YOUR ASSIGNMENT => Nothing but a number should be returned: the count of lines in the records that contain "could".

[Records drawn from a dataset]
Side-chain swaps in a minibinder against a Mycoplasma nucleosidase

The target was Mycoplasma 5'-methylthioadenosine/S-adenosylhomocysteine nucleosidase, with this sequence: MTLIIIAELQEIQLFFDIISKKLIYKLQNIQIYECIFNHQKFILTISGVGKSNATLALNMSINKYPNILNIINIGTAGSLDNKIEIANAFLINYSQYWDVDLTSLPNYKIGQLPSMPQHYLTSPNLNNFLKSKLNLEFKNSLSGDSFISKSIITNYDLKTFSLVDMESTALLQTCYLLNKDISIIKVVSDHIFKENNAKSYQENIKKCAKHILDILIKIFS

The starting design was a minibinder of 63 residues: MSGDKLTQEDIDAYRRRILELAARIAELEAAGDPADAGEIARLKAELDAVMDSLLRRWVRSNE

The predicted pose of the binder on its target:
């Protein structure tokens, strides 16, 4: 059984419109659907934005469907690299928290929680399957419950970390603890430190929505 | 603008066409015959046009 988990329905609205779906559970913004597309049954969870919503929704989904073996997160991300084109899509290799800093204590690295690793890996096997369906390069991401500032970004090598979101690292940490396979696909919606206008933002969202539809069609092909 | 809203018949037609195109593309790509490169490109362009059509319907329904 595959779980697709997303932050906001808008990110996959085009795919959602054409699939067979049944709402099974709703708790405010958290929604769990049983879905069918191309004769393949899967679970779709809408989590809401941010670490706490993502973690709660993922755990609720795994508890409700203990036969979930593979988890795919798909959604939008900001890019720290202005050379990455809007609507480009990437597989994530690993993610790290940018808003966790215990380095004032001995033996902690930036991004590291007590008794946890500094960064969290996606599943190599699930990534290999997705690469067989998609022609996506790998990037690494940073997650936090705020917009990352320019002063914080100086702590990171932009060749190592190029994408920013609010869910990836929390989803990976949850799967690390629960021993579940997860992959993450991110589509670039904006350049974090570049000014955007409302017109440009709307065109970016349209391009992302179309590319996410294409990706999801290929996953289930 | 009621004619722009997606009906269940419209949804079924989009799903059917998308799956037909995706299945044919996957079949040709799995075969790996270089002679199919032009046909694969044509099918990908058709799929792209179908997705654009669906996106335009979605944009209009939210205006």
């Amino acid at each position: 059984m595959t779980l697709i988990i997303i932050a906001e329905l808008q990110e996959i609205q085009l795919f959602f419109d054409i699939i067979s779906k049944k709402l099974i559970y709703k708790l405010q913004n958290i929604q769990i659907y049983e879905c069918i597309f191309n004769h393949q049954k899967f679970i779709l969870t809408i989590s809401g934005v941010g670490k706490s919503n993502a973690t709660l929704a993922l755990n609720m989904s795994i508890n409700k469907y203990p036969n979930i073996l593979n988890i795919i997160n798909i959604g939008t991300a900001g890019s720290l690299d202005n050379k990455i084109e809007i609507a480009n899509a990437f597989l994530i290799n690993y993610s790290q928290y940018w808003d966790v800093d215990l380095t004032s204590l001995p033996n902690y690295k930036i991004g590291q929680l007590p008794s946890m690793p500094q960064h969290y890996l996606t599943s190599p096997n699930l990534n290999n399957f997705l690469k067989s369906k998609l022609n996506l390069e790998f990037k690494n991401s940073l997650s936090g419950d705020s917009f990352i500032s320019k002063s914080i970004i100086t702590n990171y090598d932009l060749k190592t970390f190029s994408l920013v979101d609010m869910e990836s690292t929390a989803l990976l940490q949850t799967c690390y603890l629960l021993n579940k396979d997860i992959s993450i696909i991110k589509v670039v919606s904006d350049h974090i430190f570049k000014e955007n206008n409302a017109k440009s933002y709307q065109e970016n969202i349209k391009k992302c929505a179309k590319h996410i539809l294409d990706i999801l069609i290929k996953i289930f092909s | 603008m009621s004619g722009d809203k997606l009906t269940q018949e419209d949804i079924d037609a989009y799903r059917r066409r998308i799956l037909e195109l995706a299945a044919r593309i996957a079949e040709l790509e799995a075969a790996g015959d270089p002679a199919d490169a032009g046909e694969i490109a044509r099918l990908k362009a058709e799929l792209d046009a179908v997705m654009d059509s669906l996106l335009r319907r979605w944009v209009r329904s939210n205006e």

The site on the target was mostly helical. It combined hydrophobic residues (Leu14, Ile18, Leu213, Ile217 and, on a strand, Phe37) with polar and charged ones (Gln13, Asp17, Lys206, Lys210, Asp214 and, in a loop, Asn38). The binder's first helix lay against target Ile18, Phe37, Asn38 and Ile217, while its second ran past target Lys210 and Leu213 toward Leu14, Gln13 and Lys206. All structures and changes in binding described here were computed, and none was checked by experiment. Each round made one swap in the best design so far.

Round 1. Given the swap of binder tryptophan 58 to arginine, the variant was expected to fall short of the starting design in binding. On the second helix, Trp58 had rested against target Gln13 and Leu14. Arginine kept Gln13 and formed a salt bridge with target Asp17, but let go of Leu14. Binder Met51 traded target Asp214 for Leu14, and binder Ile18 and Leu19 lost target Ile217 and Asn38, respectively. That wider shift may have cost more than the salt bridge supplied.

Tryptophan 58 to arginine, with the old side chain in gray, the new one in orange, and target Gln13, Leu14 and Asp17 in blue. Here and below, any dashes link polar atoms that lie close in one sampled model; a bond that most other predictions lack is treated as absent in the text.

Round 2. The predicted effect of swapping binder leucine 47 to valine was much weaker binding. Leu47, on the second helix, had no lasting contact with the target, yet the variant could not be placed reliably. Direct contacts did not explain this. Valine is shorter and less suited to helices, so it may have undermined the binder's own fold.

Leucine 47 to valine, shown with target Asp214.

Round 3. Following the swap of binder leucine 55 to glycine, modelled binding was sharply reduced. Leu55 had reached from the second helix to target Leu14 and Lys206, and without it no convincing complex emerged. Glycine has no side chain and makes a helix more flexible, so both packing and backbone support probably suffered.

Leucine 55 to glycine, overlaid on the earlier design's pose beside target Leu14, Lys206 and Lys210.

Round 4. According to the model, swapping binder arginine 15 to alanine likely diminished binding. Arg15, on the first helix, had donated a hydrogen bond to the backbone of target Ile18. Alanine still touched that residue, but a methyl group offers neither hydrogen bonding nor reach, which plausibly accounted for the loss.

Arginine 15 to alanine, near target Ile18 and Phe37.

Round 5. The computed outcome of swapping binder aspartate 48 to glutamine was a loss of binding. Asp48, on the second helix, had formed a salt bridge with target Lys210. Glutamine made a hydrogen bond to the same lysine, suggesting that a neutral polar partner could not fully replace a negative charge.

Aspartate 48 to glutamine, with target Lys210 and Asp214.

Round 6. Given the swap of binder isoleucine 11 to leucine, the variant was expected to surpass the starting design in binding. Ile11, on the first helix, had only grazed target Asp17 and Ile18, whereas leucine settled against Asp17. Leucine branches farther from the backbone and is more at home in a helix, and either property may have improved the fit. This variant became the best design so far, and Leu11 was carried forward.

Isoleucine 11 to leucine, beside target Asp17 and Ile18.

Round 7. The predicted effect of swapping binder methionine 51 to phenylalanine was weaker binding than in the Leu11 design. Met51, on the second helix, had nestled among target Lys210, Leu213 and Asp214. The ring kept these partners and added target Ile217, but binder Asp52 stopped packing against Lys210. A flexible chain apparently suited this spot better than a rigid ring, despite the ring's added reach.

YOUR RESPONSE => 2